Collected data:
* * *

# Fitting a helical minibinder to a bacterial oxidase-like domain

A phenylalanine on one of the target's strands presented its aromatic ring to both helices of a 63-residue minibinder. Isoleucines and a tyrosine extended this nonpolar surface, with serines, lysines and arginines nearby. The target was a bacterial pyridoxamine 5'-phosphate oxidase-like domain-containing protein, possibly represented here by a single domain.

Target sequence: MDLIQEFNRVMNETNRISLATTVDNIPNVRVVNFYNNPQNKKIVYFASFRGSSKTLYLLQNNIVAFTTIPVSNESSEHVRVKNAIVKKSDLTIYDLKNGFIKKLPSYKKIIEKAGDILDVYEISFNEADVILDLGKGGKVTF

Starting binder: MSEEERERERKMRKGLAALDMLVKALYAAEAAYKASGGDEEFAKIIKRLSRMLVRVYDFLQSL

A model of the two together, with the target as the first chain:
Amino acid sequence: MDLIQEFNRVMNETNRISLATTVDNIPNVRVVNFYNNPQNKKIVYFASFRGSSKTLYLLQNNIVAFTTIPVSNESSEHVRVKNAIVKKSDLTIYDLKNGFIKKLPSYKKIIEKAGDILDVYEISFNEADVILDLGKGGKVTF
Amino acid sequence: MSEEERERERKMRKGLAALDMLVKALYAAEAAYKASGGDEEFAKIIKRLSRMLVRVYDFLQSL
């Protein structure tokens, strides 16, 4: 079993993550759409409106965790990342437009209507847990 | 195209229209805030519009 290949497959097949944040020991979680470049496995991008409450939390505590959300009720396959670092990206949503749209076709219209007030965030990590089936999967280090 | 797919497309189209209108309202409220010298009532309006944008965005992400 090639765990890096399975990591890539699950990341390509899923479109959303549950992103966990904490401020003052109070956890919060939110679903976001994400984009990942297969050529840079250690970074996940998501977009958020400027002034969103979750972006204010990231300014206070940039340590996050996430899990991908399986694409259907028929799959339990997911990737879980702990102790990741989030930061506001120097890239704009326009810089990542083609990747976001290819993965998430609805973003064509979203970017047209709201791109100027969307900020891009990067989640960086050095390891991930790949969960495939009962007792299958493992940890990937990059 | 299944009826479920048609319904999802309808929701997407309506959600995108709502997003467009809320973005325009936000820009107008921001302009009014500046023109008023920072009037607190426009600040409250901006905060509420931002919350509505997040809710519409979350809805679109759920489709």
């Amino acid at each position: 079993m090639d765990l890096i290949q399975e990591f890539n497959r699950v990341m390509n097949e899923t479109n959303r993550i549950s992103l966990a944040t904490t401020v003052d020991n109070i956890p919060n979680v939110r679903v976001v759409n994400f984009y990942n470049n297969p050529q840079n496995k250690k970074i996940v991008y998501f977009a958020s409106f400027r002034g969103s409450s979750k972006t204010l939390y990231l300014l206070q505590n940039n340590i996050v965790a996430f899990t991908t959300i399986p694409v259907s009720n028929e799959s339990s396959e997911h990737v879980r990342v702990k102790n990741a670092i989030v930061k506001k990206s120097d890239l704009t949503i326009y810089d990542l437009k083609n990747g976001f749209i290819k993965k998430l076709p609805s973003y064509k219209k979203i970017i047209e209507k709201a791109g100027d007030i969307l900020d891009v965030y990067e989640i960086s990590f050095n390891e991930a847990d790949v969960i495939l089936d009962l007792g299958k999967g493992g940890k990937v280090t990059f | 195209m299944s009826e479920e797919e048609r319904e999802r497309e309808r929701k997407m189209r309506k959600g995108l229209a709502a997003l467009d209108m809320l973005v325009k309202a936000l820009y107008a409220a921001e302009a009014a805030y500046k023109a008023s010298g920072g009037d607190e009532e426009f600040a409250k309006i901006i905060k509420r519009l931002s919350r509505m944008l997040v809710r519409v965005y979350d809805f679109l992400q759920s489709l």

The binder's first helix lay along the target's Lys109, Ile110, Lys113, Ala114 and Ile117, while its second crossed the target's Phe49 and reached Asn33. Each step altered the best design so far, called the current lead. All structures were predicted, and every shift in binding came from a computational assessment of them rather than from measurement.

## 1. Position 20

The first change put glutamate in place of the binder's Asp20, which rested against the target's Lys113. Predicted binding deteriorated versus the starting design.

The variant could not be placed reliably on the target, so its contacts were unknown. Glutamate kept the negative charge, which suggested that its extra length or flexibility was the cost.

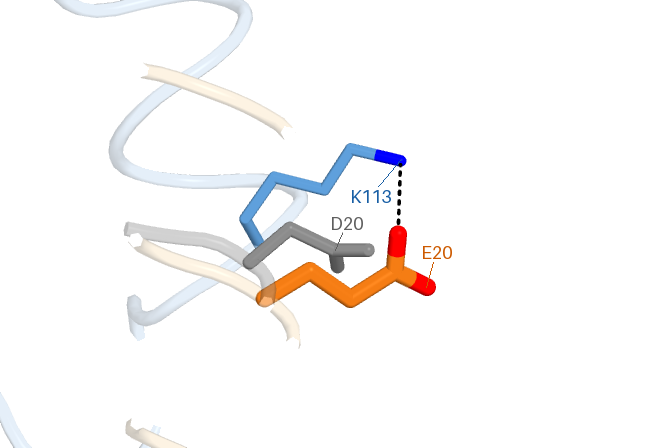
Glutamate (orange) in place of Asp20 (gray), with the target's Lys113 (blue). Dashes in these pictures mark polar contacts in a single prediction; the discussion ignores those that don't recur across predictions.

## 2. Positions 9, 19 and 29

* * *

» REQUIRED ACTION: Please go through each line of the data and count those that contain the string "MSEEERERERKMRKGLAALDMLVKALYAAEAAYKASGGDEEFAKIIKRLSRMLVRVYDFLQSL"; give that number alone.

» ANSWER BOX: 2